Sixty-three years into its existence as a modern republic, India is still an unnatural experiment. Never before has a single country been fashioned out of as many diverse parts and, more remarkably, never has the vote been given to all adults in a largely poor, illiterate country.
Let us also not forget that few nations were born under more trying circumstances — a brutal vivisection of the subcontinent, called Partition, in the months leading to independence killed over a million Hindus, Muslims and Sikhs and gave birth to a new country, Pakistan.
I wonder sometimes why anyone would want to celebrate the anniversary of one of the world's greatest human tragedies.
In a land of entrenched provincialism and stark diversity, if any one individual can be credited with keeping India together — it would have to be Jawaharlal Nehru, India's first prime minister. With an erudite team at hand, he gave the country a secular and democratic constitution, whose legacy has bound Indians together despite their strong regional loyalties.
Nehru was a curious man — he was a socialist, a constitutional liberal and a sometime disciple of Gandhi. He took from Gandhi the principle that all Indians should live together despite their religious differences.
When taking office 63 years ago, Nehru delivered a powerful midnight speech where he described India's independence as the moment "… when the soul of a nation, long suppressed, finds utterance".
Today's reality is that independent India has thrashed the hopes of the vast majority of its citizens.
If in August 1947, Indians had high hopes for a fresh new start then in August 2010, the prevailing mood among the masses is one of shoulder-shrugging indifference.
Inequality
The uneven spread of economic development has left the poor worse off, and more disenchanted than ever. The newly-rich beneficiaries of economic progress, however, are in a thoroughly self-congratulatory mood. But it is hard to share in their enthusiasm and agree with their favourable comparisons of India with China. It is harder still to digest their proclamations of India's superpower status.

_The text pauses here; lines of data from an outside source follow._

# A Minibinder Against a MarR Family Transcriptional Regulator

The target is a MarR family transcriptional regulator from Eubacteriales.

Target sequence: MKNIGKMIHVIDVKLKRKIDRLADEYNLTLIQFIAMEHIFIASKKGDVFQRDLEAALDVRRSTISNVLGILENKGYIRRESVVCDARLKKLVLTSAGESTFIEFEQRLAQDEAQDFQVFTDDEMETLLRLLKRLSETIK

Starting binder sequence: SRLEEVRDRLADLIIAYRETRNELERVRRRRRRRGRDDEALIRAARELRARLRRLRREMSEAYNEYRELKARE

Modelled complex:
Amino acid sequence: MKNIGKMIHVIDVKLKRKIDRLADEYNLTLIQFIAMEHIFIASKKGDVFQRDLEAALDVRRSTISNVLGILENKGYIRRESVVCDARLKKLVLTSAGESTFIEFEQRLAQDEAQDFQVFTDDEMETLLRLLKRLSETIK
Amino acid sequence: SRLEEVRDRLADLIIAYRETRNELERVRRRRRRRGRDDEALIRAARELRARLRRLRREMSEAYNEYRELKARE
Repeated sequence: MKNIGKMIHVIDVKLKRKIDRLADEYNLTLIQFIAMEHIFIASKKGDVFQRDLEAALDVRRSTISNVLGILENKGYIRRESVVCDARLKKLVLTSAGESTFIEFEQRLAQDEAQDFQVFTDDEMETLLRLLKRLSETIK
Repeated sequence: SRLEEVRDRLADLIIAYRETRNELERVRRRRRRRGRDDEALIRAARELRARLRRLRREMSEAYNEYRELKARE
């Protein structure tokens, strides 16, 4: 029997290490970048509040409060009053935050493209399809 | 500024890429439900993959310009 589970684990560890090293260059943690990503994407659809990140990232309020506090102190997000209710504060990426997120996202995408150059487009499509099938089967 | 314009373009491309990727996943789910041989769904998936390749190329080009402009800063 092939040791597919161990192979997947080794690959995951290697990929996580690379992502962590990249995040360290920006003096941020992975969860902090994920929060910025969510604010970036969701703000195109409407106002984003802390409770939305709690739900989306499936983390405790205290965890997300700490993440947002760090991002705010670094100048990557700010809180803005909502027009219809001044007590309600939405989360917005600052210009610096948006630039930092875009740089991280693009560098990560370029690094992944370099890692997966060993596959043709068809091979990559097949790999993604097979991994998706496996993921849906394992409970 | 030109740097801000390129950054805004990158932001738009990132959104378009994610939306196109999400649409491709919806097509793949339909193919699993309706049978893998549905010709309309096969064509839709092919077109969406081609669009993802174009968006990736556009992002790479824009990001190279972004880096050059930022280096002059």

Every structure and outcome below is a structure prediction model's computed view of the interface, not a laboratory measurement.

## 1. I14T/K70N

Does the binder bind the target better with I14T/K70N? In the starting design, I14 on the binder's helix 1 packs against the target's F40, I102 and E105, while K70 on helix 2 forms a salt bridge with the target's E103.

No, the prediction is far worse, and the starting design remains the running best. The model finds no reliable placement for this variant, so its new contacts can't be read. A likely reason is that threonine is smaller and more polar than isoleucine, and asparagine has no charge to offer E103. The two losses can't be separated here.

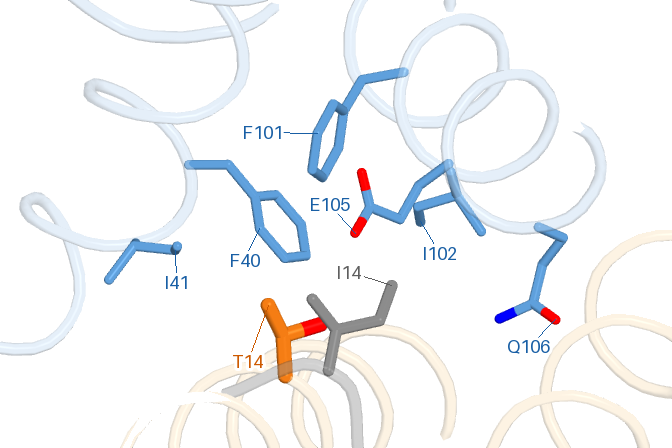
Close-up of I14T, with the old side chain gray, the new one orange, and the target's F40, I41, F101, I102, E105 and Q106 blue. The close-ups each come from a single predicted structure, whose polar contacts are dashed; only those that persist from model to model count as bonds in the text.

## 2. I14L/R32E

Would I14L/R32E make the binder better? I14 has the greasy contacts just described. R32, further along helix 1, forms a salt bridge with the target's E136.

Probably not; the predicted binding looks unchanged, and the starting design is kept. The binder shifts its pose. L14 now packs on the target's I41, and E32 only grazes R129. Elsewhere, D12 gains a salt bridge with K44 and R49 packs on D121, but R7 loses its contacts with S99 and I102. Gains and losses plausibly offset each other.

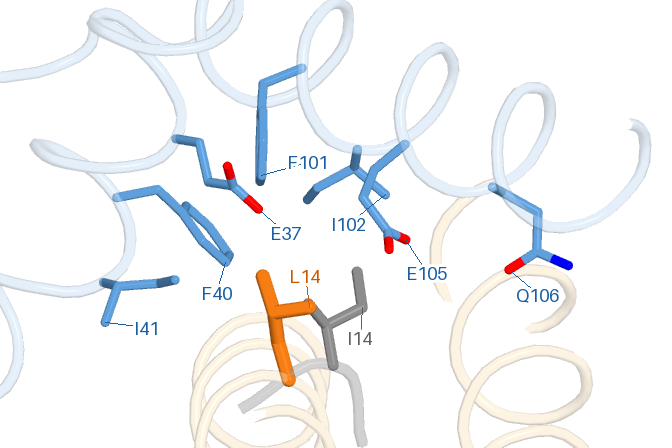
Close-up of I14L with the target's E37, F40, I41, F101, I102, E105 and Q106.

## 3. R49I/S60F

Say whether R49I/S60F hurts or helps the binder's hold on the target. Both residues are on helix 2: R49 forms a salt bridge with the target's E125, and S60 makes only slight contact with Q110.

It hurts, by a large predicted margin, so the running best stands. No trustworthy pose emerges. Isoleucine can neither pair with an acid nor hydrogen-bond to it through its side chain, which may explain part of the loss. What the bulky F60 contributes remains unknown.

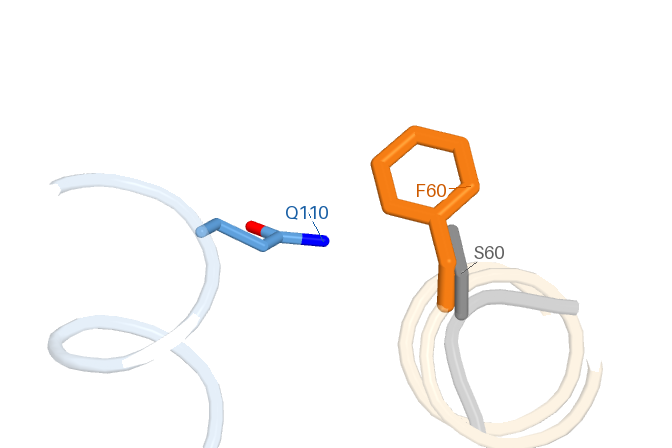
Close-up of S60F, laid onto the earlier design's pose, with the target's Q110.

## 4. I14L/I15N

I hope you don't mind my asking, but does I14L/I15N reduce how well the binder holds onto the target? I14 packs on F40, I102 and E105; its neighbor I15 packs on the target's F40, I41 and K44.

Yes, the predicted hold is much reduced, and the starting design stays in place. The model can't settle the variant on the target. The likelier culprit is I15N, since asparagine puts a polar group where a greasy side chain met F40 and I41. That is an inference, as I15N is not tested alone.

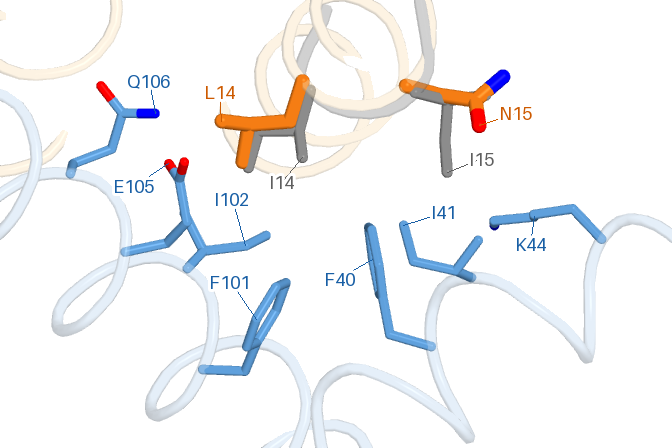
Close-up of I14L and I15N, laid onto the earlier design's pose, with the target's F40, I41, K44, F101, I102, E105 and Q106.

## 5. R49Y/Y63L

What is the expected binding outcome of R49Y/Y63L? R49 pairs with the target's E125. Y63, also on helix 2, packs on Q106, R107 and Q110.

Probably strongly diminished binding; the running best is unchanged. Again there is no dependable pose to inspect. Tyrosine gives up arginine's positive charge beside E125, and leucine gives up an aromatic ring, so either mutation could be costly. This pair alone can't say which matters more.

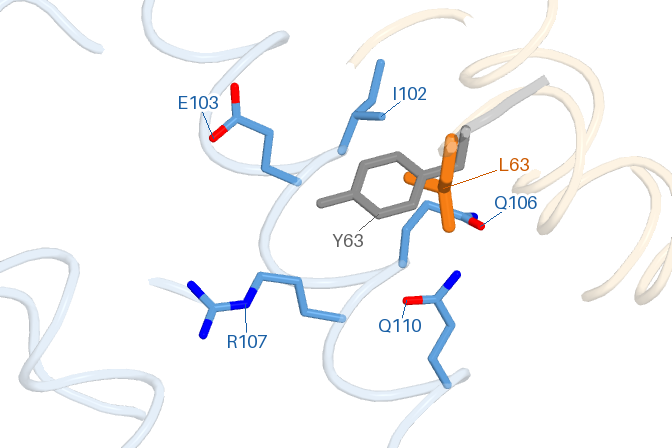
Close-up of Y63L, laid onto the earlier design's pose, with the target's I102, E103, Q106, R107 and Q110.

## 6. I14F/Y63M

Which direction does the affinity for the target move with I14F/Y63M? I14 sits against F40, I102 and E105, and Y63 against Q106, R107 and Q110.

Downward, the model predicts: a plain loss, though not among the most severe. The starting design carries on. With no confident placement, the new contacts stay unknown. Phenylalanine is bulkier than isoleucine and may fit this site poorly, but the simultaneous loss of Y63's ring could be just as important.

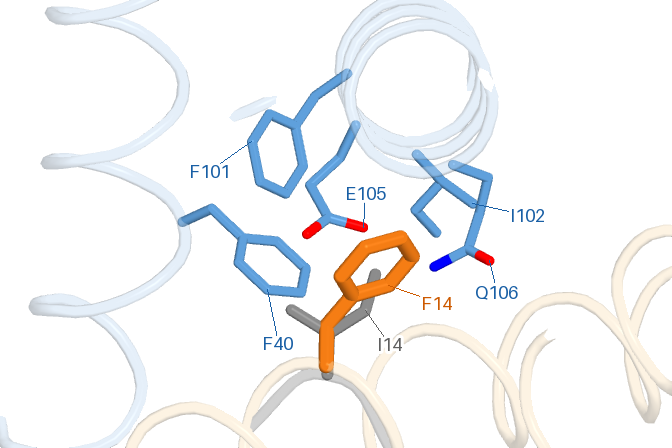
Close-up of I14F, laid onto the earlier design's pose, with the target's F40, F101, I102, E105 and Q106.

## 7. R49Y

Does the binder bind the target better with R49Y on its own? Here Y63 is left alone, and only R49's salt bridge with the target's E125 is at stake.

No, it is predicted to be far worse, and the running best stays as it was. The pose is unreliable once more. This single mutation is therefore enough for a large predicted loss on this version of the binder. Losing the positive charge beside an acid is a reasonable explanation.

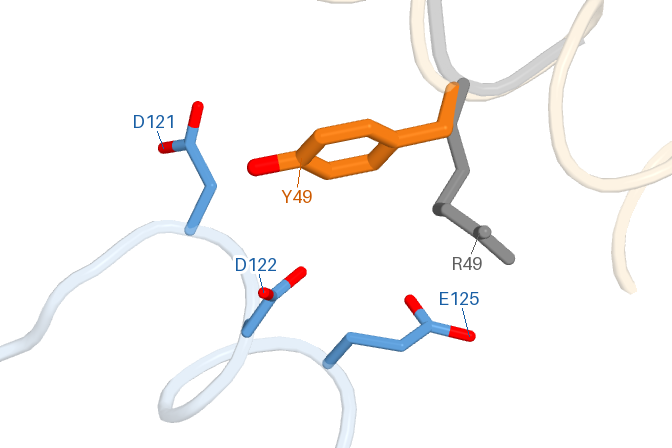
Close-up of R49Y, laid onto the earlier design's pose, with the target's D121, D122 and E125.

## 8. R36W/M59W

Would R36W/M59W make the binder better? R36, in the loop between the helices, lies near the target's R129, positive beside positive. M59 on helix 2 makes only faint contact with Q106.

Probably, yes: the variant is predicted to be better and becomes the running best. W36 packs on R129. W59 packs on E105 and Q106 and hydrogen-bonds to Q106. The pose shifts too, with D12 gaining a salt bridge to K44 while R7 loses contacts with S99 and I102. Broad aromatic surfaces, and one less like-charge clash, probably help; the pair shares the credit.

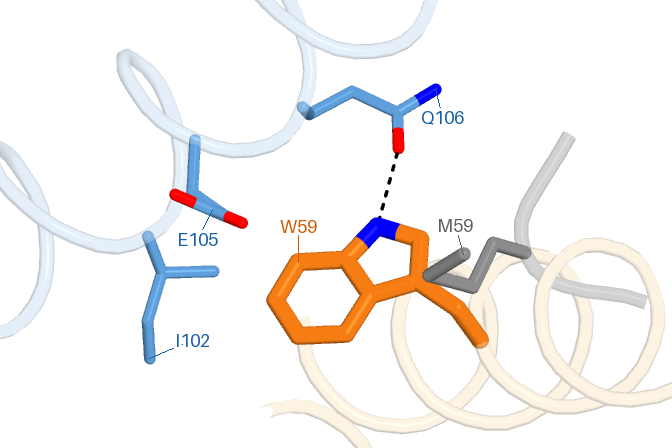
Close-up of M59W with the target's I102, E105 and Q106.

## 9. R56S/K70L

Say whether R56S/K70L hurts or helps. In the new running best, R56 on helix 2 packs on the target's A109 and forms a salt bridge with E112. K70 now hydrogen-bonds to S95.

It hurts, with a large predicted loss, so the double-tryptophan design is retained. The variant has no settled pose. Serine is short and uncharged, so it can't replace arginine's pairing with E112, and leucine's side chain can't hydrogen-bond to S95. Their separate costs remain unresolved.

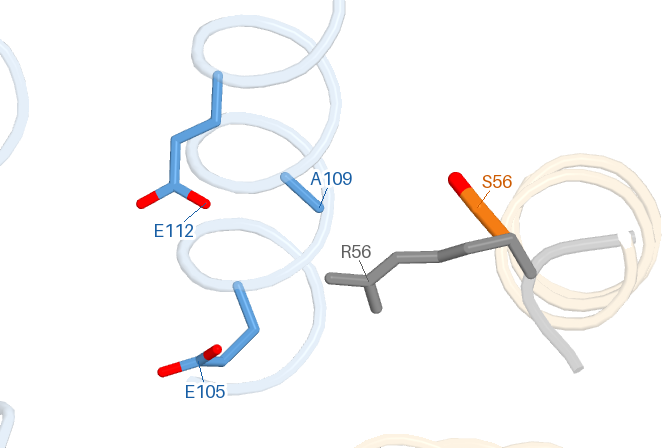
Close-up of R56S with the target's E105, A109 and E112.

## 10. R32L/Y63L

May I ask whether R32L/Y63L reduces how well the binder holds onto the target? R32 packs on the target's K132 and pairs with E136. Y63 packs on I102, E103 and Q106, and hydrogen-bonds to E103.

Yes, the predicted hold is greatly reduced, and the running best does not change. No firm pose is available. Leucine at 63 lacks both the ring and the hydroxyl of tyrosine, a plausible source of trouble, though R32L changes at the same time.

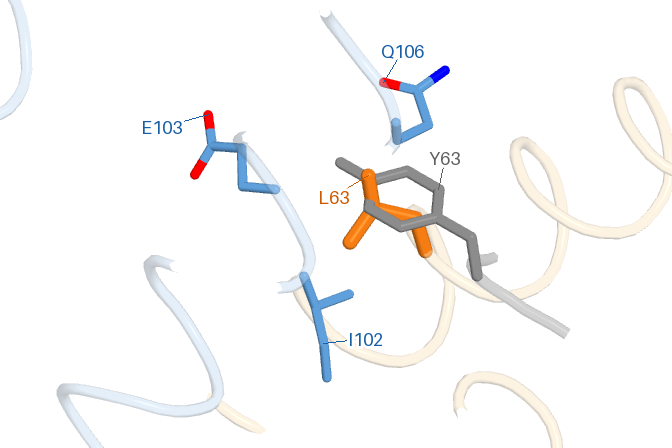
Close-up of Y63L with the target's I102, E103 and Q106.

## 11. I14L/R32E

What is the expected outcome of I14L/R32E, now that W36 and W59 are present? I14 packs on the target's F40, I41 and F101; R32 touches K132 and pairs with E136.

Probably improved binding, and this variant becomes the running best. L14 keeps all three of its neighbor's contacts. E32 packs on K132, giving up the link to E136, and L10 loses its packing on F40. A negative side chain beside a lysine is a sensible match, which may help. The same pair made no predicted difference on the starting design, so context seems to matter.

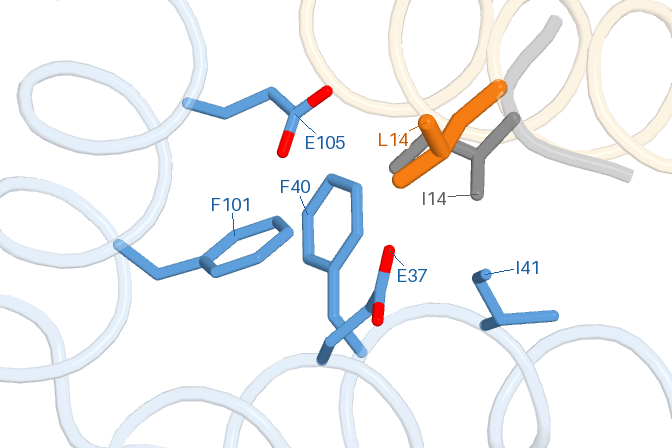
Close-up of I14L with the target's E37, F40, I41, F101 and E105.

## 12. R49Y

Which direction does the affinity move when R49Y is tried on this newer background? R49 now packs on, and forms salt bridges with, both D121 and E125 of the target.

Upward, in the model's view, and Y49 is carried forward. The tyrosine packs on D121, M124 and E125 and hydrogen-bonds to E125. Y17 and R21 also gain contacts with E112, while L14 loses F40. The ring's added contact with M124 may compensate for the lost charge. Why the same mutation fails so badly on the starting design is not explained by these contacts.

Any talk of India's time ‘having come' is largely premature. There remain very serious problems with Indian democracy and growth. Despite the recent economic surge, there is a widening gulf between haves and have-nots, and serious questions about the environmental sustainability of our path of development.
In my mind, there are three major threats to India today:
Firstly, the threat of religious extremism on the right. Principally Hindu right-wing militias, but also Islamic radicalism to a great extent.
Violence
Secondly, a dangerous and growing Maoist insurgency on the left, which has captured about one-third of Indian territory. They are a revolutionary group of Marxists who seek to bring about a peasant revolution in India.
Thirdly, there is the ever-expanding rich-poor divide. Economic growth is restricted to certain regions and specific classes. Add to this the decay of the Civil Service, India's steel framework, and rampant corruption.
In most parts, the scale of public corruption is almost comical — from Commonwealth Games chief Suresh Kalmadi's improprieties to Telecom Minister A. Raja's brazen billion-dollar scams. I read a joke recently on the modern definition of Indian democracy — ‘one man, one bribe' — and the Indian theory of relativity — ‘everything is for relatives' — which all sounds like an exaggeration, but is really an understatement.
And yes, there are other woes too: the nation's great social ills have not been cured. Infant mortality, illiteracy, educational access and the privations imposed by caste hierarchies are all sixty-three year-old questions that remain unanswered.
There is a long way for India to go before she can fulfil her own democratic aspirations and the ideals of her Constitution. This independence day, India should renew her commitment to deepening her democracy, and spreading the fruits of her economic surge more widely.
This, I believe, is more important than any discussion on foreign policies and economic growth rates. And yet there is one thing I feel like celebrating today and that is the ‘idea of India' — that despite our myriad differences, we are one.
It is a powerful political idea and perhaps the most important thing that we were bequeathed 63 years ago. As another writer has said, "It is an idea that has enemies, within India as well as outside her frontiers, and to celebrate it is also to defend it against its foes."
- Rakesh Mani is a 2009 Teach For India fellow, working with slum schools in Mumbai.